The dollar rebounds with encouraging employment figures in the United States

The dollar rebounded on Friday after the publication of employment figures which satisfied operators on the state of the American economy, better positioned than most other developed countries. Around 7:45 p.m. GMT, the Dollar Index, which compares the greenback to a basket of six currencies, appreciated by 0.34%. THE «greenback»nickname of the currency of the United States, also gained 0.34% against the single currency, at dollar for one euro.

The American economy created 227,000 jobs in November, better than the 214,000 expected by economists. It thus rebounded after the 36,000 job creations in October, a month marked by disruptions linked to the passage of hurricanes Milton and Helene in the southeast of the United States. The unemployment rate rose slightly to 4.2%, compared to 4.1% previously, but remains at a level close to the lowest of the last fifty years. “This report clearly tells us that we are not entering a recession”commented Gina Bolvin, of Bolvin Wealth Management Group. “The labor market remains healthy and resilient.”

Towards a Fed rate cut?

Many economists have nevertheless noted signs of slowdown, notably the decline in the labor force participation rate of people of working age. Nationwide's Kathy Bostjancic estimated that the rebound from October was only “modest” and that job creation was mainly concentrated in sectors less sensitive to the economic situation. This table justifies, according to her, a new rate cut by the American central bank (Fed), at the end of its next meeting, on December 17 and 18. Operators now give a probability of 89% to this scenario, compared to only 71% on Thursday. This new monetary easing would theoretically be likely to weaken the dollar, which nevertheless regained ground on Friday. For Adam Button of ForexLive, operators nevertheless expect the Fed to slow down after this drop.

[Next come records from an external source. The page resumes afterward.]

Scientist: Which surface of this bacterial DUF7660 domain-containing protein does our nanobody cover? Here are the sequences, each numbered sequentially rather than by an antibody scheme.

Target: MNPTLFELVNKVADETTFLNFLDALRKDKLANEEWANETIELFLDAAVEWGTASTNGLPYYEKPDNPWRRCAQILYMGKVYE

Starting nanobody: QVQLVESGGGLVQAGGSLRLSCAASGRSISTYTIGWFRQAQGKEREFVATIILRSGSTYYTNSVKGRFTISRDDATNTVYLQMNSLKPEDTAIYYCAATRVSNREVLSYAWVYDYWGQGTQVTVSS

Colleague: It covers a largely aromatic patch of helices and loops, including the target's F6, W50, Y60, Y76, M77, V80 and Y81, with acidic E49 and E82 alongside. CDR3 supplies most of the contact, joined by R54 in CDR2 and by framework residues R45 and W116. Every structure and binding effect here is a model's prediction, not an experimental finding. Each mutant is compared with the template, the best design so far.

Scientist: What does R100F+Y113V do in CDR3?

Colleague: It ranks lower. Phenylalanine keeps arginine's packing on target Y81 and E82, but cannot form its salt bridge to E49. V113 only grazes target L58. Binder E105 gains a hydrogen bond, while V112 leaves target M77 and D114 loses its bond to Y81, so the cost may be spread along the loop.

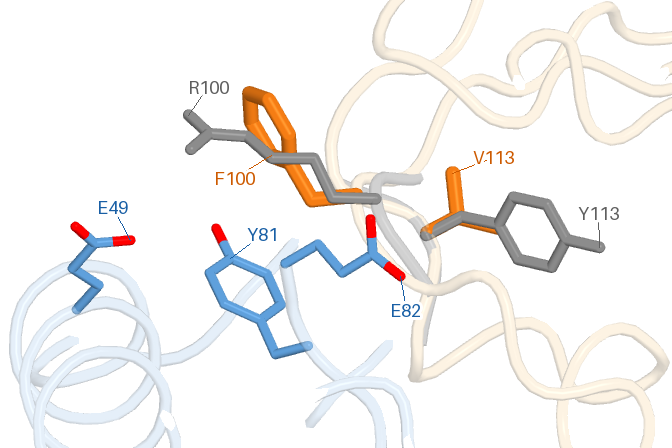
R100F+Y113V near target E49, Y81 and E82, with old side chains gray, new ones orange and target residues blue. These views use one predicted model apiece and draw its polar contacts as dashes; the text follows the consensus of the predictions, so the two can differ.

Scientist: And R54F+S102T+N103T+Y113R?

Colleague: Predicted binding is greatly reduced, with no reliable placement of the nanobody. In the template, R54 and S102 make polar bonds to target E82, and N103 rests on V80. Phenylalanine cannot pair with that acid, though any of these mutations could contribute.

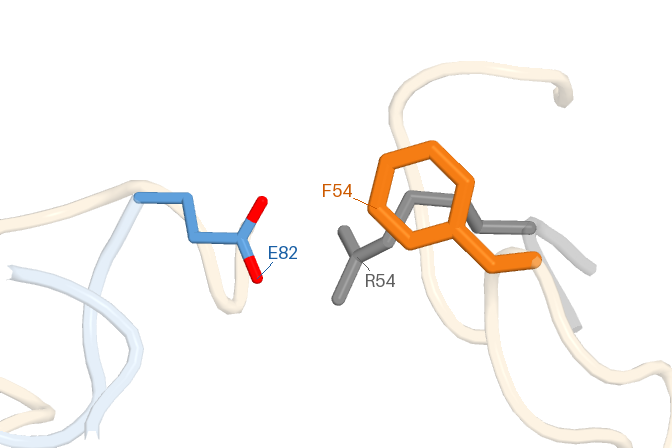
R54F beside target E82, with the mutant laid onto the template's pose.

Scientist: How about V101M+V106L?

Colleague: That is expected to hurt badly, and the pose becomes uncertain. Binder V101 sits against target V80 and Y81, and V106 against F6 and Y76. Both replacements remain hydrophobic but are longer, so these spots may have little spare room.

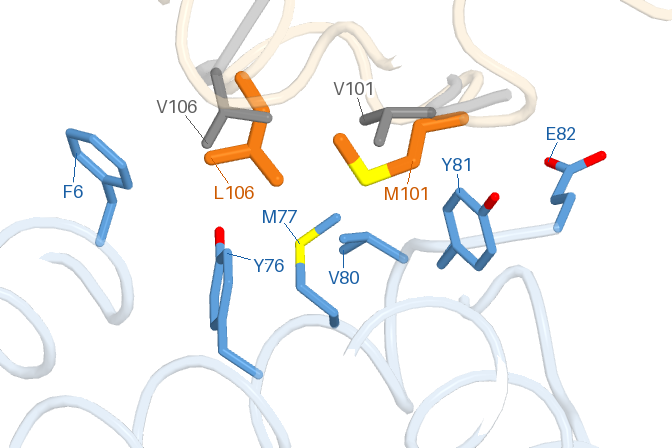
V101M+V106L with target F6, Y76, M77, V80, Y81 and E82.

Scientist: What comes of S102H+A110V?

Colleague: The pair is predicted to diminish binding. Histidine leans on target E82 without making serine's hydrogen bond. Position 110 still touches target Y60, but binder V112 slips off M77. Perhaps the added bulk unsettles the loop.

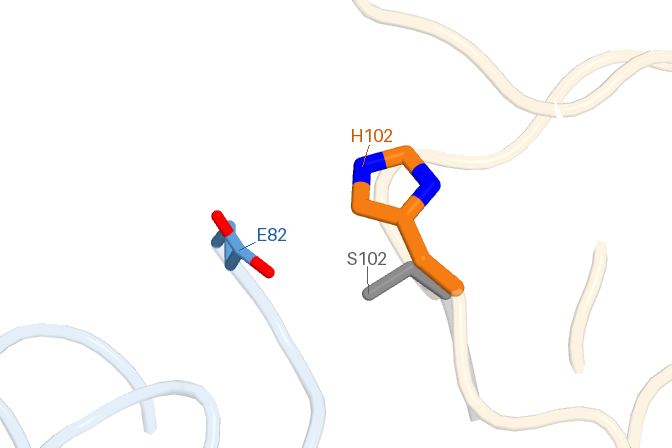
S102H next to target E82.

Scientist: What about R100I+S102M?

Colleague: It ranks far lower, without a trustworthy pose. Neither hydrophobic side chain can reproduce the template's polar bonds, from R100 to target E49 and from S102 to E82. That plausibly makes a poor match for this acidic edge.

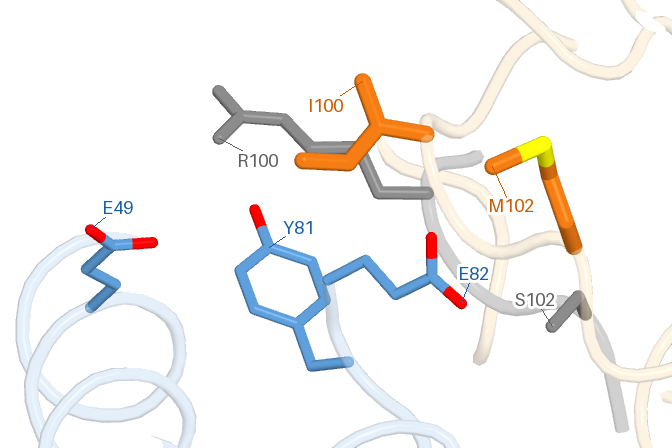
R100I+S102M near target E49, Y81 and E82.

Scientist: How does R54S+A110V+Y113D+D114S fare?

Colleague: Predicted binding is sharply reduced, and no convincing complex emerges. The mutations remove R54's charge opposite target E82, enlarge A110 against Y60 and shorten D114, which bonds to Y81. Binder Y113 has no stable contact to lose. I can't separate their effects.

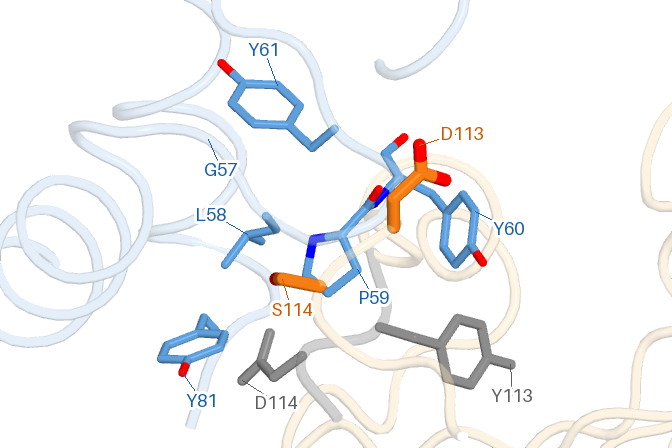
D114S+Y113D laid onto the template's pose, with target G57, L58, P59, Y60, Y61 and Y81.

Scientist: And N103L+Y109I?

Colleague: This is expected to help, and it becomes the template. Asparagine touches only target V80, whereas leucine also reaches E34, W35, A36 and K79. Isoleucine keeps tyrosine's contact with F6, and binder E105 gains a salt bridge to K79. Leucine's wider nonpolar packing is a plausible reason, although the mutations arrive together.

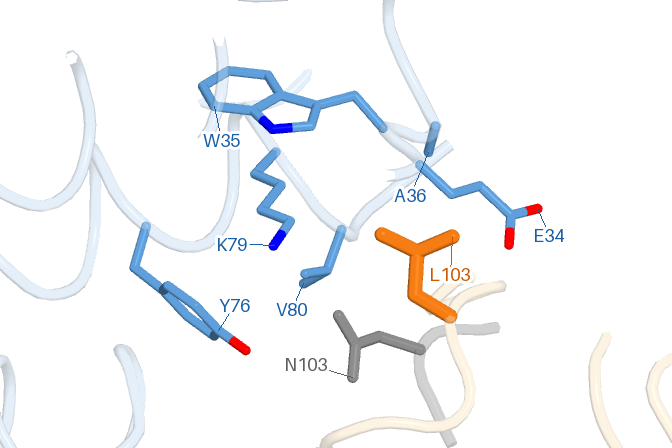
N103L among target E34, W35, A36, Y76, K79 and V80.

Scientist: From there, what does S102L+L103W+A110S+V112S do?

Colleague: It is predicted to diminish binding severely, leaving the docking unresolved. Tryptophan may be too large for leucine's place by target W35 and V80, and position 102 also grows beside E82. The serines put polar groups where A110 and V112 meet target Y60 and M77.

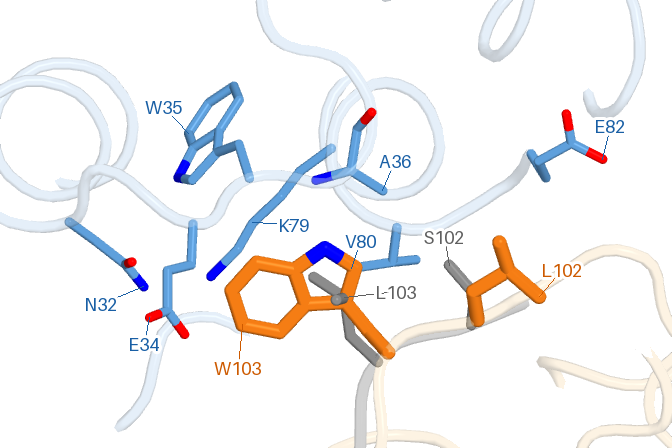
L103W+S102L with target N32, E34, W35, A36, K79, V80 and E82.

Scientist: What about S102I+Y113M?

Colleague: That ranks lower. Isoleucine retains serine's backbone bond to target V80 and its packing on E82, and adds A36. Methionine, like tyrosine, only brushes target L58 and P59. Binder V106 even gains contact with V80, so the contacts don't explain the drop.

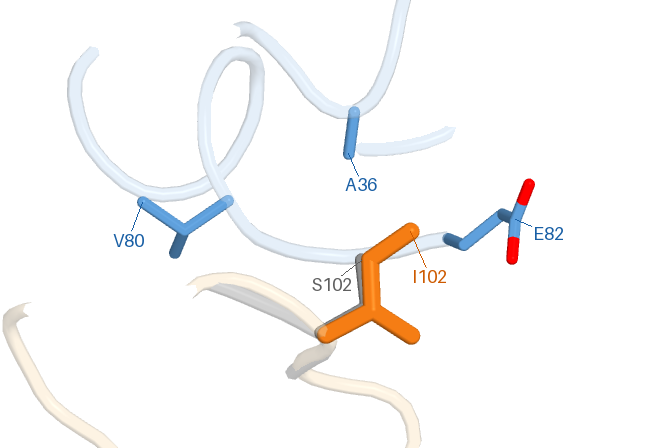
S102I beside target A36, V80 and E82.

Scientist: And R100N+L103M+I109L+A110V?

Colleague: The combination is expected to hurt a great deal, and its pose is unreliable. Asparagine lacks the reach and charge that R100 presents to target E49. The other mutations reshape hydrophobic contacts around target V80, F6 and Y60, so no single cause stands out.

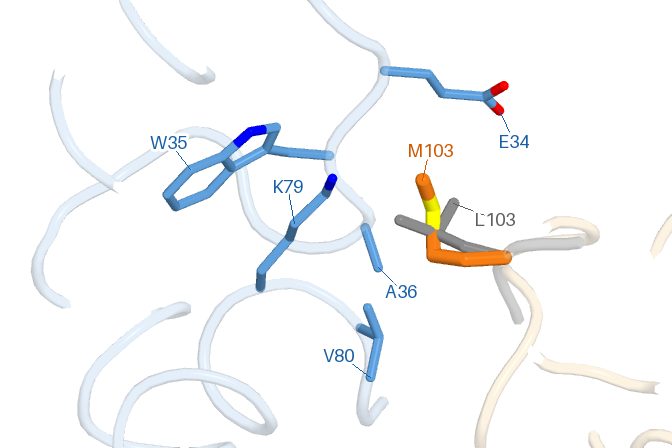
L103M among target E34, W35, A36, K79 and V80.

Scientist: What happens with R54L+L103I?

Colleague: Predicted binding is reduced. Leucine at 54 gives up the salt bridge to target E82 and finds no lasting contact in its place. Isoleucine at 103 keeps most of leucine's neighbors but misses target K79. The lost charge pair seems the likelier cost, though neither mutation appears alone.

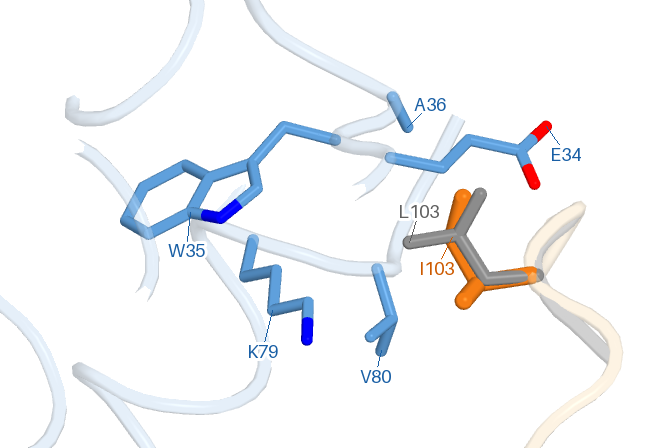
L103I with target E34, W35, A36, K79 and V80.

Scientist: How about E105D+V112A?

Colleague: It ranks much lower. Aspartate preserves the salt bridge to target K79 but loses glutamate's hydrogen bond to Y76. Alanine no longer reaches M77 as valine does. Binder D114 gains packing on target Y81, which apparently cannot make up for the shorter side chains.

Given the state of the American economy, “it seems that the Fed does not need to go much further” in its cycle of monetary easing, according to the analyst, and is content with two additional strokes by the end of 2025. A trajectory which would contrast with that of most other major central banks, which the market expects to go much further, particularly in Europe. “The United States is the best destination for next year”argues Adam Button. “They have the strongest currency and economy” among the great nations.